These days, it’s pretty common for employers to lose employees temporarily because they have been called to military service. That can be disruptive—just as it can when the service member returns, looking to get back his old job.
Under the Uniformed Services Employment and Reemployment Rights Act (USERRA), employees called up to serve our country are entitled to prompt reinstatement. Your obligation is triggered when the returning service member tells you he is ready to return.
It’s not enough to place the returning worker in an entry-level position. USERRA contains a provision that says returning service members are entitled to reinstatement to the same position or one similar to the job they previously held, taking into account any promotions or other benefits they would have earned had their employment not been interrupted.

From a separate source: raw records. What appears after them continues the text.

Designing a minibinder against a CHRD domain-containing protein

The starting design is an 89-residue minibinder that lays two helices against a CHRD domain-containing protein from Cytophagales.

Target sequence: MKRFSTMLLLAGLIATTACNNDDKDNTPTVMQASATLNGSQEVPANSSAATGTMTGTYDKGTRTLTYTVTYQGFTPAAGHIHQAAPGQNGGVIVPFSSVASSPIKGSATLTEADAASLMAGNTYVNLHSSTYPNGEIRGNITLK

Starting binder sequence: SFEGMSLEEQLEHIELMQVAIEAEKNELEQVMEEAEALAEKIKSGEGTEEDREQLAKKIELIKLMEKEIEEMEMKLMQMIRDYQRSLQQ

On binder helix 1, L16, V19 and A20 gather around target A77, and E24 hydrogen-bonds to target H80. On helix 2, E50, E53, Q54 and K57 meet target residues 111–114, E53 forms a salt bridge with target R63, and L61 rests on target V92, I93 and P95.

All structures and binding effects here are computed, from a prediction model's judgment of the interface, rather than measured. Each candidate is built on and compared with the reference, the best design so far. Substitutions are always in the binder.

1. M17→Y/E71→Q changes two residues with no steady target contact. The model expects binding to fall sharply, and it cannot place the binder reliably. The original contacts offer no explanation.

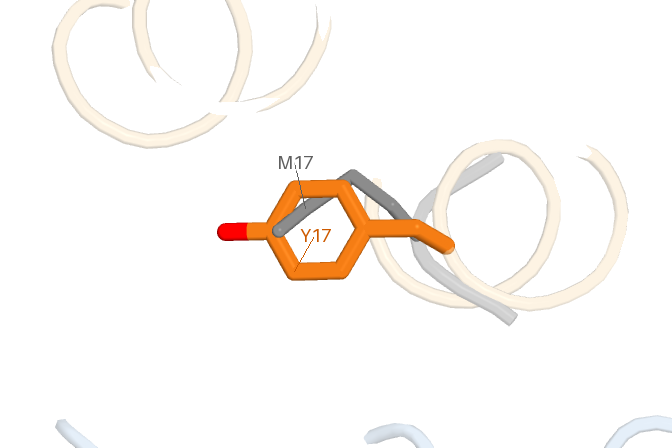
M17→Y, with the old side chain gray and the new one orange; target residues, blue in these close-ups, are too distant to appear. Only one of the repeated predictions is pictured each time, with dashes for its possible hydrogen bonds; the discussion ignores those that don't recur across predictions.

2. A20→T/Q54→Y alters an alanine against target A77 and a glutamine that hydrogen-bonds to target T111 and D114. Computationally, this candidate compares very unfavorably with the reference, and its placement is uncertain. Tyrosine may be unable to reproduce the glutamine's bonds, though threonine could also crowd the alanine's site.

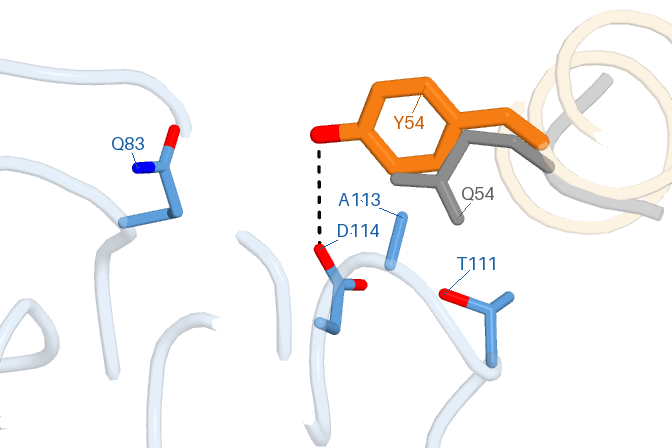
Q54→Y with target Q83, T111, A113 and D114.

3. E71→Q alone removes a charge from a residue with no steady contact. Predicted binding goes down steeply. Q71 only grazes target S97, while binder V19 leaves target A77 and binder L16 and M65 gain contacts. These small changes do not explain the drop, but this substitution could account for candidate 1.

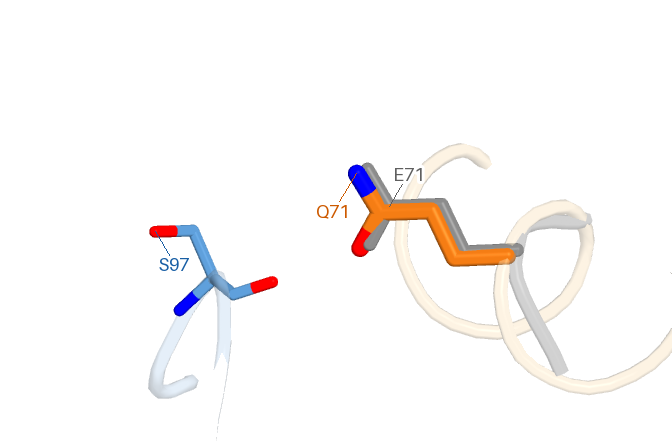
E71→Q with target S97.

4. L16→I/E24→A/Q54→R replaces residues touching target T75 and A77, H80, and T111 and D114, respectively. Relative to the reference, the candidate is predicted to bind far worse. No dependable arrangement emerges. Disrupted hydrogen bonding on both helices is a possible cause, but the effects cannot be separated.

As the following case shows, that may include commission earnings, which must be based on the commission they received before military service.

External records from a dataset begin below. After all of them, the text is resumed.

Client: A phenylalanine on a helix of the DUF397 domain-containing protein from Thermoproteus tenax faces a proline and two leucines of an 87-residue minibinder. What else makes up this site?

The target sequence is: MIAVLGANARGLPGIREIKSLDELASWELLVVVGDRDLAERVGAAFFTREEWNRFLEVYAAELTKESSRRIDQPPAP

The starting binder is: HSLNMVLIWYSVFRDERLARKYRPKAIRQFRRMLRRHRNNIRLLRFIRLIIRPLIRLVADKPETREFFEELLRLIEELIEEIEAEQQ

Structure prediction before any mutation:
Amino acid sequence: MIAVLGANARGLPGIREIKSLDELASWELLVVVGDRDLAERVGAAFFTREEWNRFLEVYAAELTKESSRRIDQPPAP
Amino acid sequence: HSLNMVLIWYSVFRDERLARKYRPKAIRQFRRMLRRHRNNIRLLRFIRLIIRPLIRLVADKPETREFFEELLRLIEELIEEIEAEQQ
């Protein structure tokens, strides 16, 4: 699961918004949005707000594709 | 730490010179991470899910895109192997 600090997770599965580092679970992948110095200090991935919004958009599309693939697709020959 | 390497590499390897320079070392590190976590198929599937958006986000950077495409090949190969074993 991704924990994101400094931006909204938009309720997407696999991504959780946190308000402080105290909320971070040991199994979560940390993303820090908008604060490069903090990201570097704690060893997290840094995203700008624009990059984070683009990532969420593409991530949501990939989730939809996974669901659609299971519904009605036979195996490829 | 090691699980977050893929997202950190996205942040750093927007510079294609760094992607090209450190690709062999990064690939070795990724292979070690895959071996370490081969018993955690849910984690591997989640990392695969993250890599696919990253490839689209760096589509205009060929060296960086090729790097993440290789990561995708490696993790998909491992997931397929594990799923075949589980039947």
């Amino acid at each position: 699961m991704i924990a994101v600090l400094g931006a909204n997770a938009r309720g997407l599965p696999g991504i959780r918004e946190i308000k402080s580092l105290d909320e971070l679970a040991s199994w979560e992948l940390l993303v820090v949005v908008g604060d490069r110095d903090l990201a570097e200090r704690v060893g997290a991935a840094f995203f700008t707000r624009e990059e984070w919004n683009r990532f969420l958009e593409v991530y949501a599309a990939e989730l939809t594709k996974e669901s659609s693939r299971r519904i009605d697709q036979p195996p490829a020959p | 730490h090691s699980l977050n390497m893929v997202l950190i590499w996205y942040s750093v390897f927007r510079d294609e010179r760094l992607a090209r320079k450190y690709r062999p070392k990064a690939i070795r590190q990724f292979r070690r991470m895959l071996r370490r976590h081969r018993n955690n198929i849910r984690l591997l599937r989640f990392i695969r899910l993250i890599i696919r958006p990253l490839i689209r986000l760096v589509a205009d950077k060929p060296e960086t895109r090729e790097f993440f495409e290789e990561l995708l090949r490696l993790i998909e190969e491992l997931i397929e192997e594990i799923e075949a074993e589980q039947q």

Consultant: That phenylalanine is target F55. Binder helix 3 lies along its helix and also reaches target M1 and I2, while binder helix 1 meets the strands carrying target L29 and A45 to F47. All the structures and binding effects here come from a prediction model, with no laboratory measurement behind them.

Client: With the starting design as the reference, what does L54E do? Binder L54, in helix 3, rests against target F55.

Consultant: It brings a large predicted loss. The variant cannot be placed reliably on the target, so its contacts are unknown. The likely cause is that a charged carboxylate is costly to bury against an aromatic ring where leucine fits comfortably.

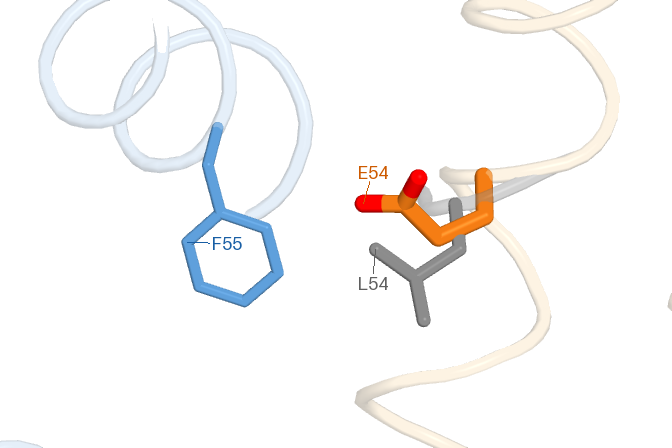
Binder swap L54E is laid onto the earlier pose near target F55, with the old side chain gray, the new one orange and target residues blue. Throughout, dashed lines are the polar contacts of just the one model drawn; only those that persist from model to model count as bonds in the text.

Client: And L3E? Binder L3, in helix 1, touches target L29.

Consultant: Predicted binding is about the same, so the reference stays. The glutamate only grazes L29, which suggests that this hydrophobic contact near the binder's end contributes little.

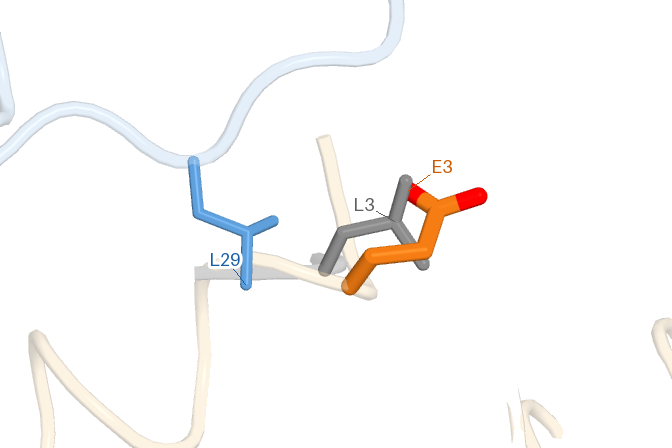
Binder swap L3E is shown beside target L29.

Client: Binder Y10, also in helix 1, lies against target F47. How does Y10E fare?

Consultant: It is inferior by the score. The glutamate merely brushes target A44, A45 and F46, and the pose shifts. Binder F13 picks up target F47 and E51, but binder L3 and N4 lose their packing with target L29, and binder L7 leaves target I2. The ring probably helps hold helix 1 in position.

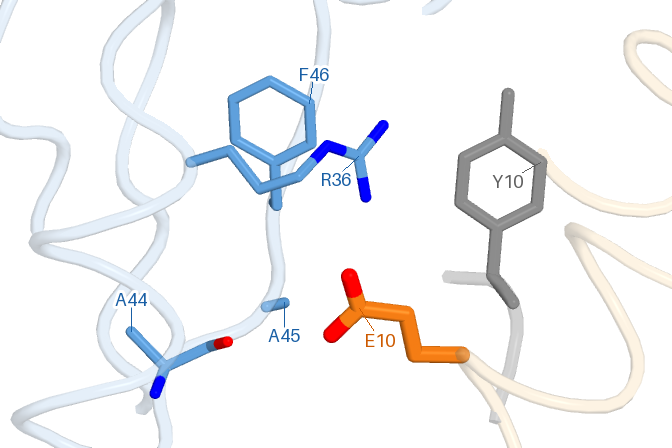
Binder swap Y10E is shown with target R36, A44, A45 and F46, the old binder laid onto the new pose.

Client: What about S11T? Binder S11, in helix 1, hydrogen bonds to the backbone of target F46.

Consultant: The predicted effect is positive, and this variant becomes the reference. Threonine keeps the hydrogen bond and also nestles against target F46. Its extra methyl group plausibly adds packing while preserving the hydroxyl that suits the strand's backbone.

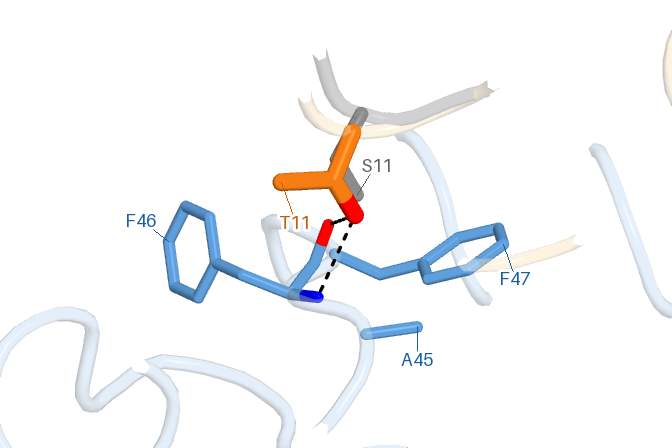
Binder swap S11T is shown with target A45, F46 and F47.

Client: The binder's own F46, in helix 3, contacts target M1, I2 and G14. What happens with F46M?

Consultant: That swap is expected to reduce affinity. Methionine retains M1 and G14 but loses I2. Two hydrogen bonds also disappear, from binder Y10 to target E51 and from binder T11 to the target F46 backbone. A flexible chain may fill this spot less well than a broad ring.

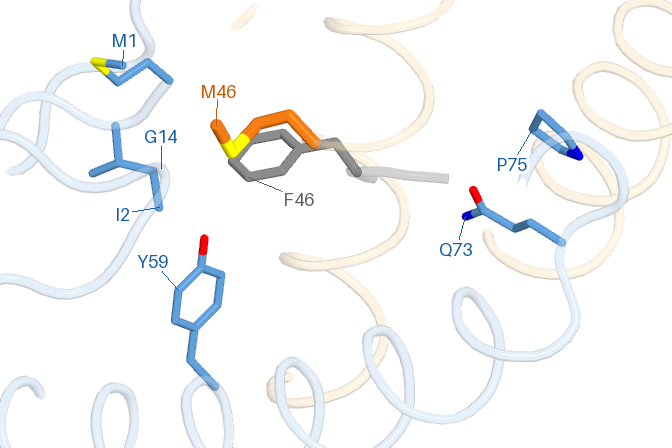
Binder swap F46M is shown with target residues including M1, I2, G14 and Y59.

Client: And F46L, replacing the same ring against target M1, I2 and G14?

Recent case: Michael Serricchio was a Wachovia financial advisor who was also a member of the Air Force Reserve. In the wake of the Sept. 11 terrorist attacks, he was called to active duty.

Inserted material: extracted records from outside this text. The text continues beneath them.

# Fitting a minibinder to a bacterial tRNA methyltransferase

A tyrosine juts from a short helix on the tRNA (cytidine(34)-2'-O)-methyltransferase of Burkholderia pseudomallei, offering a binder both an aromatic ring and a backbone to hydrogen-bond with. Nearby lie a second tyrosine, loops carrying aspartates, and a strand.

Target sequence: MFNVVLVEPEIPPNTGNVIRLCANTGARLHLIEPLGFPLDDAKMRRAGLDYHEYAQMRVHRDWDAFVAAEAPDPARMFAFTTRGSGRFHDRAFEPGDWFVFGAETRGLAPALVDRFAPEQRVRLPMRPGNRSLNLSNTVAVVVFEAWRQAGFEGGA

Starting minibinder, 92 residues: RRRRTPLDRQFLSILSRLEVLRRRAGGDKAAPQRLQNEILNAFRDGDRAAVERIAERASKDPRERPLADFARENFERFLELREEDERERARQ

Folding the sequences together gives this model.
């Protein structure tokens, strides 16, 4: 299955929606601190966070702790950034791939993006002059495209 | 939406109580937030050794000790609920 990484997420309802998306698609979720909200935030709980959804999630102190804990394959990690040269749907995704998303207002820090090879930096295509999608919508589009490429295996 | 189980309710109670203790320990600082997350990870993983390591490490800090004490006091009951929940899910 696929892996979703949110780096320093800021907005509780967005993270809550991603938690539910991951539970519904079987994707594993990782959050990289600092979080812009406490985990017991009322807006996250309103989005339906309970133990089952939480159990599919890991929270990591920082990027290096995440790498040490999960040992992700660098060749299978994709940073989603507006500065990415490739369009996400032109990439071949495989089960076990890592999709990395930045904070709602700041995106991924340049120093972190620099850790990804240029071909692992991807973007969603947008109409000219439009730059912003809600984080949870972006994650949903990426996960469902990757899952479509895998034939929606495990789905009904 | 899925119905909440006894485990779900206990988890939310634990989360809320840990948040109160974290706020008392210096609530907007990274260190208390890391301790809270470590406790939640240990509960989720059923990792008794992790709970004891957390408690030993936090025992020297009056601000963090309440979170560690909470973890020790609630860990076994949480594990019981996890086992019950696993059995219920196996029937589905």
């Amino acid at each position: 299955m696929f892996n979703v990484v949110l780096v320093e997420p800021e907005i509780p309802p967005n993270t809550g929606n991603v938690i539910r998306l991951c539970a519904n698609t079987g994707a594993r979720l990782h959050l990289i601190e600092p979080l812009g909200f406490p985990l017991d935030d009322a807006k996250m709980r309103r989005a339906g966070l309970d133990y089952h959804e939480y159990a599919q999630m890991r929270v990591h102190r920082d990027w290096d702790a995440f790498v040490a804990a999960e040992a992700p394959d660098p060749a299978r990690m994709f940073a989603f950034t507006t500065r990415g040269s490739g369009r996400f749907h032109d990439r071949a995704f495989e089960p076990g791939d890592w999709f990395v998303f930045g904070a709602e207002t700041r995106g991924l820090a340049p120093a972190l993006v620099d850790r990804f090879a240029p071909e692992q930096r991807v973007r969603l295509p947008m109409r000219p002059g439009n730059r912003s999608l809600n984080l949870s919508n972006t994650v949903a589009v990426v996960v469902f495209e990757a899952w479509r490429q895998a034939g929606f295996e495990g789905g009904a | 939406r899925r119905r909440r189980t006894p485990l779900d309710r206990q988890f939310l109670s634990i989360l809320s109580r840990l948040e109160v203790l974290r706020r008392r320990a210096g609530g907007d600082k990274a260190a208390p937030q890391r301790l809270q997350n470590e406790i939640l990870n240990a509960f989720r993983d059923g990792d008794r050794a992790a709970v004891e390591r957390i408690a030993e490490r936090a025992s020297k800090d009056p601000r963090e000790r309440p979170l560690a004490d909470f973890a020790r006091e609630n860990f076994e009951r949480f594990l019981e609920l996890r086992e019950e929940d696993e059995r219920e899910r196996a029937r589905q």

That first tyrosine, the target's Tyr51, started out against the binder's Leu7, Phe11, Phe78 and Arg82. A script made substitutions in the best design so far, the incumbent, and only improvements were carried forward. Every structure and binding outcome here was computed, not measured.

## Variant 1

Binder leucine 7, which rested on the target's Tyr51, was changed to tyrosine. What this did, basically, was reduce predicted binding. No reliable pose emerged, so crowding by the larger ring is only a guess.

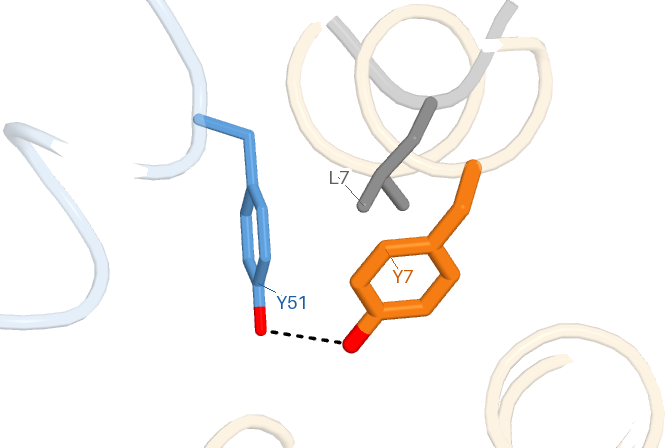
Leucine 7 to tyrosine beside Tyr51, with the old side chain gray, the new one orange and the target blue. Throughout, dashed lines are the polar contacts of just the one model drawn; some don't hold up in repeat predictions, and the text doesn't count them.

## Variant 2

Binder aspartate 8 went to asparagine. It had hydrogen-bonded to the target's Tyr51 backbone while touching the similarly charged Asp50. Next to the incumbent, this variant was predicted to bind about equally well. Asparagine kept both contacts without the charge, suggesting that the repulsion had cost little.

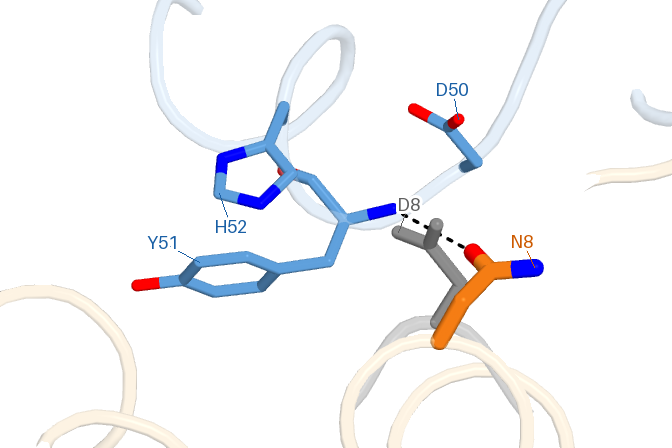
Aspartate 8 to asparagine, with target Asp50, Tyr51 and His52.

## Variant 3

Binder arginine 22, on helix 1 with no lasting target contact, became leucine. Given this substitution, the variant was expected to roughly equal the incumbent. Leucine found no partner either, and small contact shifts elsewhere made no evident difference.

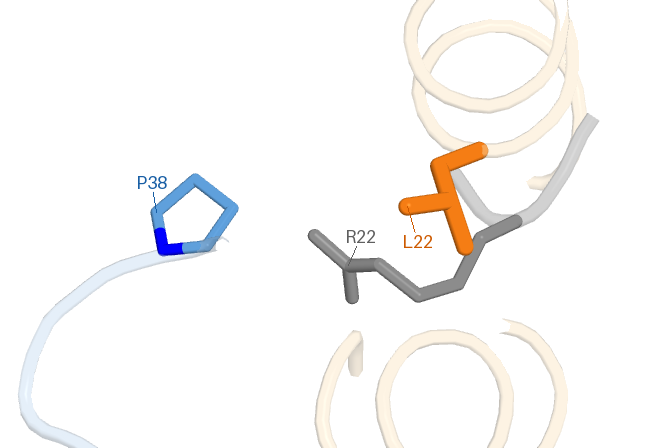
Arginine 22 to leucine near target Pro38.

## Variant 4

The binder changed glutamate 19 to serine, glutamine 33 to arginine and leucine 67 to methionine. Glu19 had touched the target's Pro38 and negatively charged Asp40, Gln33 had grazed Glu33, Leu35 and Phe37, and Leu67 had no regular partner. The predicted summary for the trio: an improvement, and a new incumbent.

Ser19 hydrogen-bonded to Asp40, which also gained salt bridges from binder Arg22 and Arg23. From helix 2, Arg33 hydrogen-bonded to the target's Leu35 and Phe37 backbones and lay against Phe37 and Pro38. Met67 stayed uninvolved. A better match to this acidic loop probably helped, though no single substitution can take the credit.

When his service ended, he contacted Wachovia right away, requesting reinstatement. The financial company waited four months before offering him a position, and then put him back into a beginning financial advisor position, where he was expected to build an entirely new book of business before he could earn commissions.
He sued, alleging that his compensation should have been based on his sales prior to leaving for active duty.
Because other advisors had served Serricchio’s clients while he was gone, and because those advisors left (taking clients with them) while Serricchio was still on active duty, Wachovia argued that it shouldn’t have to pay him based on those client accounts.
A jury disagreed, buying Serricchio’s argument that he should have been given a client list with a total investment value equivalent to the one he had before leaving. It awarded him more than $300,000 in unpaid commissions, and the judge doubled that amount as additional damages.
Wachovia appealed, but the 2nd Circuit Court of Appeals said the lower court was right. When it comes to compensation, retirement and other benefits, it said returning service members should be treated as if they had never left. (Serricchio v. Wachovia, No. 10-1590, 2nd Cir., 2011)
Final notes: Expect more claims for reinstatement as the drawdown of military forces in Iraq and Afghanistan continues.
Because the unemployment rate remains high, many returning service members may want their old jobs back, instead of looking for new ones. Some returning veterans may now suffer from disabilities such as post-traumatic stress disorder or other injuries. Together, those two factors could create potent potential for litigation.
What is unclear is what obligation employers have when a service member cannot do his or her former job even with a reasonable accommodation. This is an area where you should immediately seek expert legal advice. Remember that your USERRA reinstatement obligation is for “prompt” reinstatement. Even a few weeks or a month of delay may mean a hefty jury award.